*** Block opens ***

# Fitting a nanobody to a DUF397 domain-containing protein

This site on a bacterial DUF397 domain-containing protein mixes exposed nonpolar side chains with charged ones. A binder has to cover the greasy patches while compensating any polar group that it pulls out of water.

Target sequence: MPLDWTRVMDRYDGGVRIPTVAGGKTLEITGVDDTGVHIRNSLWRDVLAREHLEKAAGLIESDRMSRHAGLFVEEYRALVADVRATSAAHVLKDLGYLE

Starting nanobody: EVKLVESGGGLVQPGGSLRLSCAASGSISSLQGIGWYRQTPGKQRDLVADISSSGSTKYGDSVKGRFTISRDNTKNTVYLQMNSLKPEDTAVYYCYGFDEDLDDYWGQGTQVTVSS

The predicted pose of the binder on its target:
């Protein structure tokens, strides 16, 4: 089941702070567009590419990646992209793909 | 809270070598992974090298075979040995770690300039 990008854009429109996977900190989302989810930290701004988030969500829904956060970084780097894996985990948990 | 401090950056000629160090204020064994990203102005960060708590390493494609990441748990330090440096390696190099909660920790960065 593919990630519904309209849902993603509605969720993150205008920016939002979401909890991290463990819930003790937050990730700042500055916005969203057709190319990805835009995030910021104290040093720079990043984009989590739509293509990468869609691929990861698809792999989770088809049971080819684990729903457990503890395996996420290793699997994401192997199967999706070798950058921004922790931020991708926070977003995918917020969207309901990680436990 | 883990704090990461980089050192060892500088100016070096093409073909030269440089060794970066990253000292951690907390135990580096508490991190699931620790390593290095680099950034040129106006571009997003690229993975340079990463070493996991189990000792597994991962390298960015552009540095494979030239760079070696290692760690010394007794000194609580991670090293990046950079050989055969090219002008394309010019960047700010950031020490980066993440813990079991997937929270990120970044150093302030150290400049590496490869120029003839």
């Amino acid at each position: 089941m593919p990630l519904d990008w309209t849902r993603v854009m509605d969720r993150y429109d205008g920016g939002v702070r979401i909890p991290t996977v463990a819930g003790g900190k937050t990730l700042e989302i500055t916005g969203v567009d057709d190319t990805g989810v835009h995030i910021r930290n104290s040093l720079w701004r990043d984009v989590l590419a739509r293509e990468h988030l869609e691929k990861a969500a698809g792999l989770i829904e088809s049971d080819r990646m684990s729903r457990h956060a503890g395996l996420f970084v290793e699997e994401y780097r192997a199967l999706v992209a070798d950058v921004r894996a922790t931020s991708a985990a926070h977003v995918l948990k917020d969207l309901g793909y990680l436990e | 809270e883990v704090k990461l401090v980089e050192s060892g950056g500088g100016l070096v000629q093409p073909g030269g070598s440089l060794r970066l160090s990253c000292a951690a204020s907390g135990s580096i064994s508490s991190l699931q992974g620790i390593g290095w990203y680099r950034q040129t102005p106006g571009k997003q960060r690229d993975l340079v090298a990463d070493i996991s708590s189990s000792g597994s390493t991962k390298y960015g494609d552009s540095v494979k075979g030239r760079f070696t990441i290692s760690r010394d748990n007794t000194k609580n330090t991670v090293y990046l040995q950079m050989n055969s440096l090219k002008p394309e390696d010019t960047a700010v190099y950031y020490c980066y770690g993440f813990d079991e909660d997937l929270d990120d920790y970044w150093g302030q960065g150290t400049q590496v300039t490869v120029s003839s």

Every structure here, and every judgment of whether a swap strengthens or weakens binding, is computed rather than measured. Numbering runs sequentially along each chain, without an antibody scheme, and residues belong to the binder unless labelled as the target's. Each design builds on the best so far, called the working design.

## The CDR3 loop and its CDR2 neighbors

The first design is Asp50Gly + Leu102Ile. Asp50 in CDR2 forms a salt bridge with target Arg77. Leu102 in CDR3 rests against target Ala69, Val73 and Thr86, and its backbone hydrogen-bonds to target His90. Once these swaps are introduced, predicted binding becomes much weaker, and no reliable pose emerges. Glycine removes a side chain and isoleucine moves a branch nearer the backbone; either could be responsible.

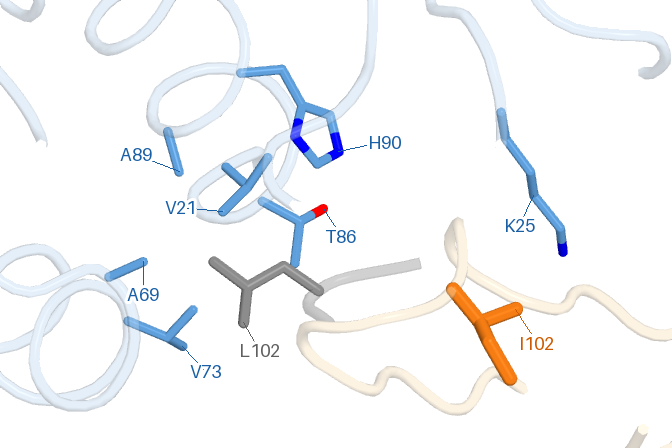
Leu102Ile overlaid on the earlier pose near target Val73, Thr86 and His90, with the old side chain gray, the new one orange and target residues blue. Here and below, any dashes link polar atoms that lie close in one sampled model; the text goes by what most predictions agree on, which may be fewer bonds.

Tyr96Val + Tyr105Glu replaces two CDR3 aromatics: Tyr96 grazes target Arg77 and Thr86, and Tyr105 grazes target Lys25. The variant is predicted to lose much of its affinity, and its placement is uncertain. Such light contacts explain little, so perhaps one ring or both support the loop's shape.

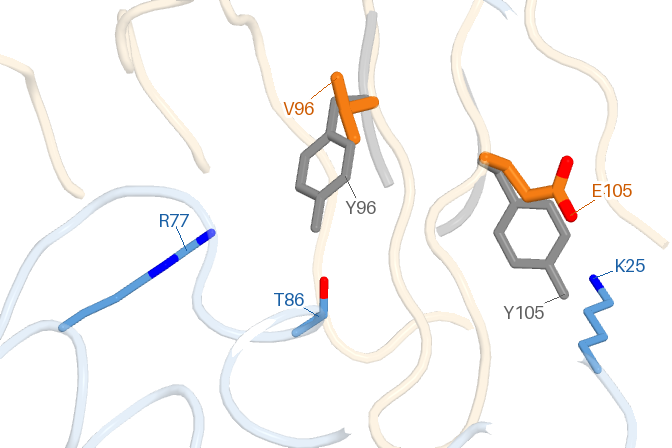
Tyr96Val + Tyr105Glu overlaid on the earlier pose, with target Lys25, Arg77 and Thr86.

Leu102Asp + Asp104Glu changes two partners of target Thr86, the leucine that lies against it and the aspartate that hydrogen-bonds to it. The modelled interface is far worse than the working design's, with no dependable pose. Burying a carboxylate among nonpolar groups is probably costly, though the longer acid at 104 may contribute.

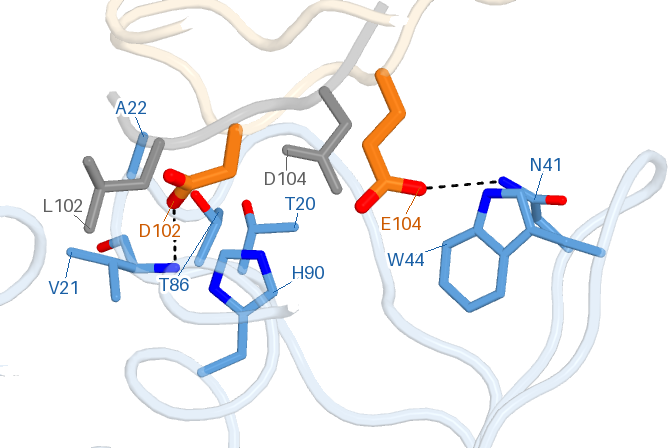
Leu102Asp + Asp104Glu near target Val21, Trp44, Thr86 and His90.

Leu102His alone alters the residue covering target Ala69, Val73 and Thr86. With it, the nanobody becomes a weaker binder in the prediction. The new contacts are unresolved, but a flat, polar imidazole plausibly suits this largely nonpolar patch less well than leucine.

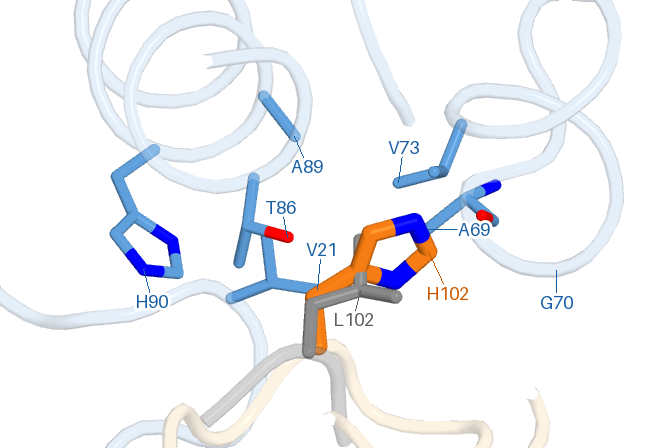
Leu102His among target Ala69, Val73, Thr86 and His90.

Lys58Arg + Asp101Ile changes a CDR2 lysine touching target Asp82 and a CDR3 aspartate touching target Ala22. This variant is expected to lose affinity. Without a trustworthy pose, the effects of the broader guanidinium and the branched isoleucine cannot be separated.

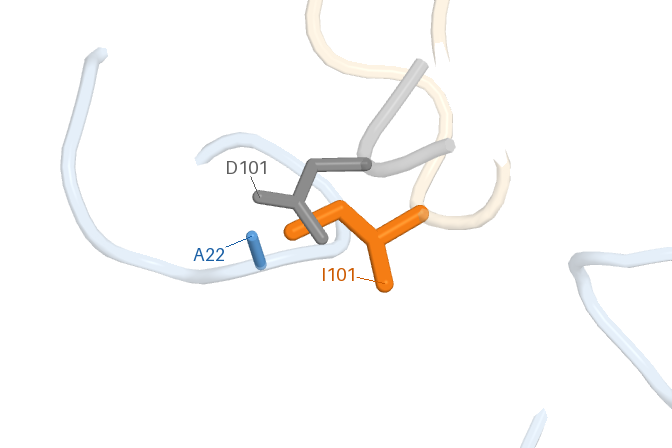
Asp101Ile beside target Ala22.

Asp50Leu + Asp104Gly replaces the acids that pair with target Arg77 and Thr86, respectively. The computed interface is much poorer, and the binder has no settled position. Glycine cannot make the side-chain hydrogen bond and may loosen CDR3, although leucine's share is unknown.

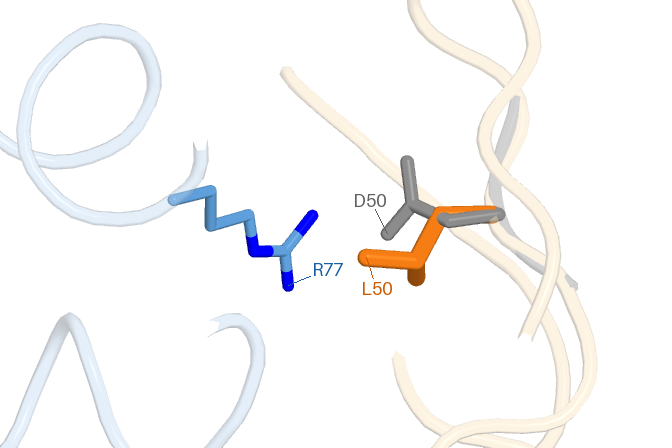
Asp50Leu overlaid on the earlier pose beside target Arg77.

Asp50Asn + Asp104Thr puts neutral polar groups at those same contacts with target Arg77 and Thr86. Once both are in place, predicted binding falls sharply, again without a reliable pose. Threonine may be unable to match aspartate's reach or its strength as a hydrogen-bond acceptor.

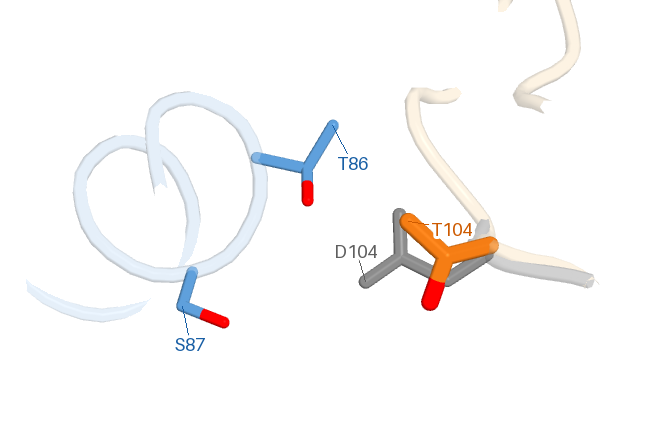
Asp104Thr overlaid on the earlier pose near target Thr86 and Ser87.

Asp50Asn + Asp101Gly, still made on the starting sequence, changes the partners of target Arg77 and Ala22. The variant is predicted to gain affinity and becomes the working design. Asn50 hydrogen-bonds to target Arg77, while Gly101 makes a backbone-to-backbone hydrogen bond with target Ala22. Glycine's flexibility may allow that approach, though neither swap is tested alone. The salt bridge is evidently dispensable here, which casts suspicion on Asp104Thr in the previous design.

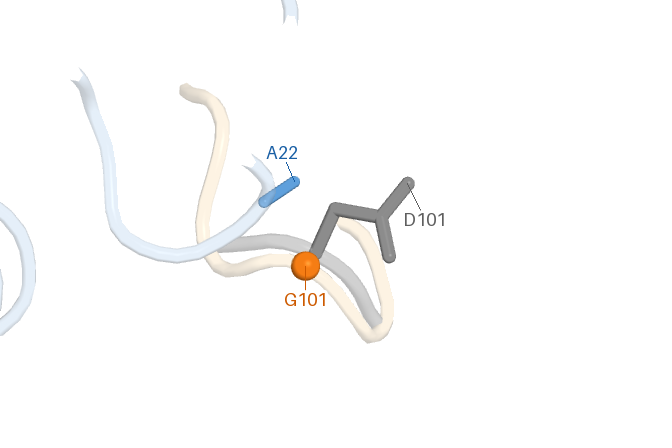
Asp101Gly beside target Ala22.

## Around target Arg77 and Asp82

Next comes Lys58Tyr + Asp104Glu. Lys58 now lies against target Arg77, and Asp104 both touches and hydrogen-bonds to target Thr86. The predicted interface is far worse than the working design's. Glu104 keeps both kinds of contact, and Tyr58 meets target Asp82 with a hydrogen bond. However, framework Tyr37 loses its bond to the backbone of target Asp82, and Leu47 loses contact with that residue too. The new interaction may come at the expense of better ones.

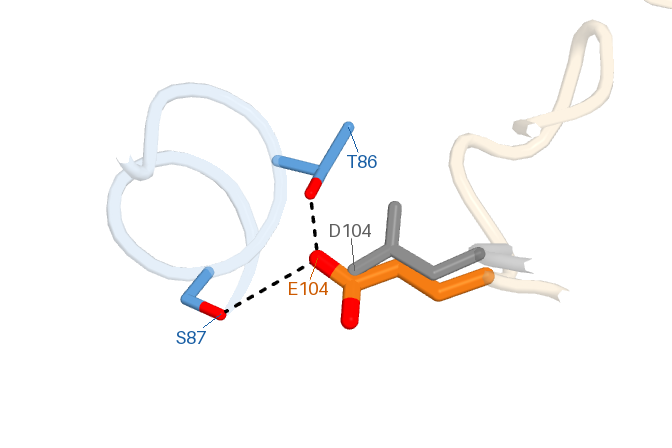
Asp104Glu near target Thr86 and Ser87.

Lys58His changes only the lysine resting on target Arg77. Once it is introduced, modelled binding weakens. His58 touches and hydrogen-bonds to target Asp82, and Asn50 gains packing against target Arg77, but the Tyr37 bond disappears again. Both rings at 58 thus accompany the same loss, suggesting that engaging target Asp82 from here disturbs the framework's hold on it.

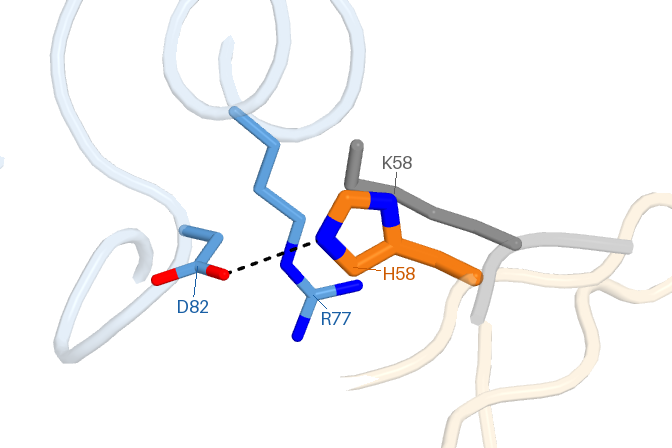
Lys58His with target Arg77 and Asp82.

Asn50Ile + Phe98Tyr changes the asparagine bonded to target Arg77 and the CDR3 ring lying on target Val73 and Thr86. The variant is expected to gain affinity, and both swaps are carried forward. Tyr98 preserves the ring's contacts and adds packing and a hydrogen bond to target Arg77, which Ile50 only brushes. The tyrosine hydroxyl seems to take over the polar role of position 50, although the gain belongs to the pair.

*** Block closes ***

Work order: If pictures appear among the records, do not carry them over; retype the rest exactly.

Written answer:
# Fitting a nanobody to a DUF397 domain-containing protein

This site on a bacterial DUF397 domain-containing protein mixes exposed nonpolar side chains with charged ones. A binder has to cover the greasy patches while compensating any polar group that it pulls out of water.

Target sequence: MPLDWTRVMDRYDGGVRIPTVAGGKTLEITGVDDTGVHIRNSLWRDVLAREHLEKAAGLIESDRMSRHAGLFVEEYRALVADVRATSAAHVLKDLGYLE

Starting nanobody: EVKLVESGGGLVQPGGSLRLSCAASGSISSLQGIGWYRQTPGKQRDLVADISSSGSTKYGDSVKGRFTISRDNTKNTVYLQMNSLKPEDTAVYYCYGFDEDLDDYWGQGTQVTVSS

The predicted pose of the binder on its target:
């Protein structure tokens, strides 16, 4: 089941702070567009590419990646992209793909 | 809270070598992974090298075979040995770690300039 990008854009429109996977900190989302989810930290701004988030969500829904956060970084780097894996985990948990 | 401090950056000629160090204020064994990203102005960060708590390493494609990441748990330090440096390696190099909660920790960065 593919990630519904309209849902993603509605969720993150205008920016939002979401909890991290463990819930003790937050990730700042500055916005969203057709190319990805835009995030910021104290040093720079990043984009989590739509293509990468869609691929990861698809792999989770088809049971080819684990729903457990503890395996996420290793699997994401192997199967999706070798950058921004922790931020991708926070977003995918917020969207309901990680436990 | 883990704090990461980089050192060892500088100016070096093409073909030269440089060794970066990253000292951690907390135990580096508490991190699931620790390593290095680099950034040129106006571009997003690229993975340079990463070493996991189990000792597994991962390298960015552009540095494979030239760079070696290692760690010394007794000194609580991670090293990046950079050989055969090219002008394309010019960047700010950031020490980066993440813990079991997937929270990120970044150093302030150290400049590496490869120029003839």
């Amino acid at each position: 089941m593919p990630l519904d990008w309209t849902r993603v854009m509605d969720r993150y429109d205008g920016g939002v702070r979401i909890p991290t996977v463990a819930g003790g900190k937050t990730l700042e989302i500055t916005g969203v567009d057709d190319t990805g989810v835009h995030i910021r930290n104290s040093l720079w701004r990043d984009v989590l590419a739509r293509e990468h988030l869609e691929k990861a969500a698809g792999l989770i829904e088809s049971d080819r990646m684990s729903r457990h956060a503890g395996l996420f970084v290793e699997e994401y780097r192997a199967l999706v992209a070798d950058v921004r894996a922790t931020s991708a985990a926070h977003v995918l948990k917020d969207l309901g793909y990680l436990e | 809270e883990v704090k990461l401090v980089e050192s060892g950056g500088g100016l070096v000629q093409p073909g030269g070598s440089l060794r970066l160090s990253c000292a951690a204020s907390g135990s580096i064994s508490s991190l699931q992974g620790i390593g290095w990203y680099r950034q040129t102005p106006g571009k997003q960060r690229d993975l340079v090298a990463d070493i996991s708590s189990s000792g597994s390493t991962k390298y960015g494609d552009s540095v494979k075979g030239r760079f070696t990441i290692s760690r010394d748990n007794t000194k609580n330090t991670v090293y990046l040995q950079m050989n055969s440096l090219k002008p394309e390696d010019t960047a700010v190099y950031y020490c980066y770690g993440f813990d079991e909660d997937l929270d990120d920790y970044w150093g302030q960065g150290t400049q590496v300039t490869v120029s003839s």

Every structure here, and every judgment of whether a swap strengthens or weakens binding, is computed rather than measured. Numbering runs sequentially along each chain, without an antibody scheme, and residues belong to the binder unless labelled as the target's. Each design builds on the best so far, called the working design.

## The CDR3 loop and its CDR2 neighbors

The first design is Asp50Gly + Leu102Ile. Asp50 in CDR2 forms a salt bridge with target Arg77. Leu102 in CDR3 rests against target Ala69, Val73 and Thr86, and its backbone hydrogen-bonds to target His90. Once these swaps are introduced, predicted binding becomes much weaker, and no reliable pose emerges. Glycine removes a side chain and isoleucine moves a branch nearer the backbone; either could be responsible.

Leu102Ile overlaid on the earlier pose near target Val73, Thr86 and His90, with the old side chain gray, the new one orange and target residues blue. Here and below, any dashes link polar atoms that lie close in one sampled model; the text goes by what most predictions agree on, which may be fewer bonds.

Tyr96Val + Tyr105Glu replaces two CDR3 aromatics: Tyr96 grazes target Arg77 and Thr86, and Tyr105 grazes target Lys25. The variant is predicted to lose much of its affinity, and its placement is uncertain. Such light contacts explain little, so perhaps one ring or both support the loop's shape.

Tyr96Val + Tyr105Glu overlaid on the earlier pose, with target Lys25, Arg77 and Thr86.

Leu102Asp + Asp104Glu changes two partners of target Thr86, the leucine that lies against it and the aspartate that hydrogen-bonds to it. The modelled interface is far worse than the working design's, with no dependable pose. Burying a carboxylate among nonpolar groups is probably costly, though the longer acid at 104 may contribute.

Leu102Asp + Asp104Glu near target Val21, Trp44, Thr86 and His90.

Leu102His alone alters the residue covering target Ala69, Val73 and Thr86. With it, the nanobody becomes a weaker binder in the prediction. The new contacts are unresolved, but a flat, polar imidazole plausibly suits this largely nonpolar patch less well than leucine.

Leu102His among target Ala69, Val73, Thr86 and His90.

Lys58Arg + Asp101Ile changes a CDR2 lysine touching target Asp82 and a CDR3 aspartate touching target Ala22. This variant is expected to lose affinity. Without a trustworthy pose, the effects of the broader guanidinium and the branched isoleucine cannot be separated.

Asp101Ile beside target Ala22.

Asp50Leu + Asp104Gly replaces the acids that pair with target Arg77 and Thr86, respectively. The computed interface is much poorer, and the binder has no settled position. Glycine cannot make the side-chain hydrogen bond and may loosen CDR3, although leucine's share is unknown.

Asp50Leu overlaid on the earlier pose beside target Arg77.

Asp50Asn + Asp104Thr puts neutral polar groups at those same contacts with target Arg77 and Thr86. Once both are in place, predicted binding falls sharply, again without a reliable pose. Threonine may be unable to match aspartate's reach or its strength as a hydrogen-bond acceptor.

Asp104Thr overlaid on the earlier pose near target Thr86 and Ser87.

Asp50Asn + Asp101Gly, still made on the starting sequence, changes the partners of target Arg77 and Ala22. The variant is predicted to gain affinity and becomes the working design. Asn50 hydrogen-bonds to target Arg77, while Gly101 makes a backbone-to-backbone hydrogen bond with target Ala22. Glycine's flexibility may allow that approach, though neither swap is tested alone. The salt bridge is evidently dispensable here, which casts suspicion on Asp104Thr in the previous design.

Asp101Gly beside target Ala22.

## Around target Arg77 and Asp82

Next comes Lys58Tyr + Asp104Glu. Lys58 now lies against target Arg77, and Asp104 both touches and hydrogen-bonds to target Thr86. The predicted interface is far worse than the working design's. Glu104 keeps both kinds of contact, and Tyr58 meets target Asp82 with a hydrogen bond. However, framework Tyr37 loses its bond to the backbone of target Asp82, and Leu47 loses contact with that residue too. The new interaction may come at the expense of better ones.

Asp104Glu near target Thr86 and Ser87.

Lys58His changes only the lysine resting on target Arg77. Once it is introduced, modelled binding weakens. His58 touches and hydrogen-bonds to target Asp82, and Asn50 gains packing against target Arg77, but the Tyr37 bond disappears again. Both rings at 58 thus accompany the same loss, suggesting that engaging target Asp82 from here disturbs the framework's hold on it.

Lys58His with target Arg77 and Asp82.

Asn50Ile + Phe98Tyr changes the asparagine bonded to target Arg77 and the CDR3 ring lying on target Val73 and Thr86. The variant is expected to gain affinity, and both swaps are carried forward. Tyr98 preserves the ring's contacts and adds packing and a hydrogen bond to target Arg77, which Ile50 only brushes. The tyrosine hydroxyl seems to take over the polar role of position 50, although the gain belongs to the pair.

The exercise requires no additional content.